En vérité, le libéralisme n’est pas
soluble dans le conservatisme. En revanche, le conservatisme se dissout
volontiers dans la marmite libérale. Les soixante-huitards libertaires
croyaient avoir trouvé un refuge confortable auprès de leurs amis fortunés bien
installés aux postes de commande. Ils ont même cru avoir gagné la bataille des
idées. Or, le vent tourne et comme les affaires sont les affaires, il n’y a
strictement aucune raison pour que les « grands de ce monde »

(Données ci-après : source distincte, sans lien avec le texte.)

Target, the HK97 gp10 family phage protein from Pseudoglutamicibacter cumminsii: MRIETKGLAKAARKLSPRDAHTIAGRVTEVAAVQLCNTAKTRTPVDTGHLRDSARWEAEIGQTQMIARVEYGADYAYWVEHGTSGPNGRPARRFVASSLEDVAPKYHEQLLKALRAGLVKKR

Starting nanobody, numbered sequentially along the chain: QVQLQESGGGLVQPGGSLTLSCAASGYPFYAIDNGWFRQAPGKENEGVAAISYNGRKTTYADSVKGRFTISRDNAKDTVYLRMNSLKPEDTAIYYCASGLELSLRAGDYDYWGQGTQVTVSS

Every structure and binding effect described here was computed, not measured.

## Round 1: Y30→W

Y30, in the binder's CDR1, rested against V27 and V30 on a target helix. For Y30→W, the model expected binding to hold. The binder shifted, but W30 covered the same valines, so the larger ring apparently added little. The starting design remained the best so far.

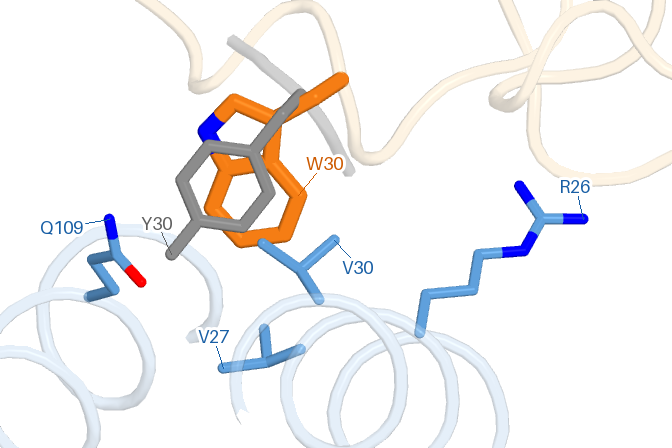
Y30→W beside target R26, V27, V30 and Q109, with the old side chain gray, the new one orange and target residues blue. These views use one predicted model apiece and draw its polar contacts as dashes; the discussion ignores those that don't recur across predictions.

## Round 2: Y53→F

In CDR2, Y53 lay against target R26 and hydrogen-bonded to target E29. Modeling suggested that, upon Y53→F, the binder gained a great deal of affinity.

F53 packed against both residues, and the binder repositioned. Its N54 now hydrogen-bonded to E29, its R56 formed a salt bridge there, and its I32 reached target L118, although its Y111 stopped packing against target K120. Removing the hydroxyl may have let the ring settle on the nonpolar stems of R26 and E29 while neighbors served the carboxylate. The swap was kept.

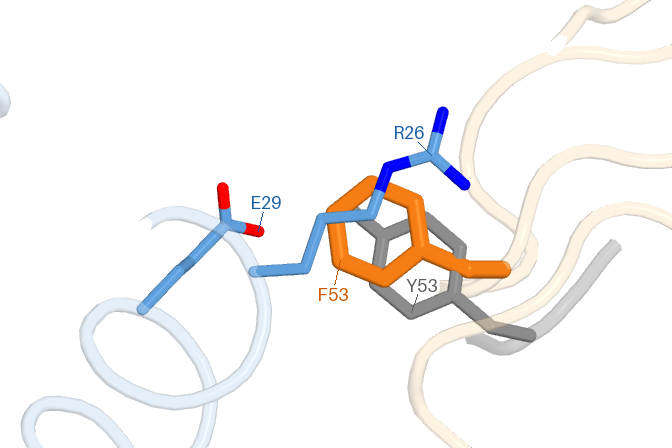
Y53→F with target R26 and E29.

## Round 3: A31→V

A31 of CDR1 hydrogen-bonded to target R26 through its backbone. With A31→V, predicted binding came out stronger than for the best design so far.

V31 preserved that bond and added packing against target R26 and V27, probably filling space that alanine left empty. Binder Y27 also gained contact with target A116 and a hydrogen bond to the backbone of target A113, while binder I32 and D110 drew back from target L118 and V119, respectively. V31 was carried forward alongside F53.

ne changent pas leurs fusils d’épaule : après tout, qu’est-ce qu’ils en
ont à fiche des réformes sociétales soi-disant émancipatrices ? Assouplir
le marché du travail, baisser les charges des entreprises, relancer les grands
traités commerciaux sous l’égide de la bureaucratie bruxelloise, désétatiser la
sécurité sociale, tout cela peut bien se faire sous le couvert d’un discours
moraliste de retour aux valeurs. On notera à cet égard que pas une mesure
prodiguée par Fillon dans ce qu’il appelle le blitzkrieg des trois premiers mois ne renvoie aux valeurs conservatrices
si chèrement défendues par ailleurs. Ainsi, les libéraux-libertaires peuvent-ils
bien laisser la place aux libéraux-conservateurs (les « libcons ») sans que le programme
économique ne change d’un iota.
Et pourtant, il faut rappeler que le
véritable conservatisme ne se réduit pas à ce robinet d’eau tiède ouvert par
les tenants d’un libéralisme bon teint. Au contraire, il est toujours radical,
antilibéral et disons-le révolutionnaire ! Radical parce qu’il ne peut pas
se résumer à quelques slogans politiques qui fleurent bon la tradition ;
il se doit d’être mis en œuvre dans des formes de vie qui atteste de sa
survivance. Ainsi, les plus hautes valeurs dont il se réclame – l’honneur, la
dignité, la transmission, l’humilité, la hiérarchie, etc. – n’ont de sens que
si elles sont reprises puis expérimentées par chaque génération. Autrement dit,
la tradition doit toujours être réactualisée voire réinventée en fonction des
conditions sociales de l’époque. Antilibéral, le conservatisme l’est évidemment
puisqu’il n’a pas d’autres choix que de remettre en cause l’idéologie du marché
qui a sapé, une à une, de façon méthodique, toutes les valeurs fondamentales
pour faire de l’homme un être égoïste, calculateur, cupide, auto-référencé,
désirant, nihiliste, etc. Roger Scruton parle à ce sujet d’« un
matérialisme athée, parfumé d’absurdités marxistes » qui a introduit un « manque
fondamental d’humilité dans les âmes de la nouvelle génération »[2]. Enfin,
le conservatisme est devenu littéralement révolutionnaire puisqu’il ne pourra
effectivement renaître qu’au prix d’un renversement complet des modalités actuelles
de l’existence. A défaut, il continuera à donner un surplus d’âme à un système
qui en est totalement dépourvu et à attirer à lui, paradoxalement, les gogos
qui ne voient pas plus loin que le bout de leurs nez.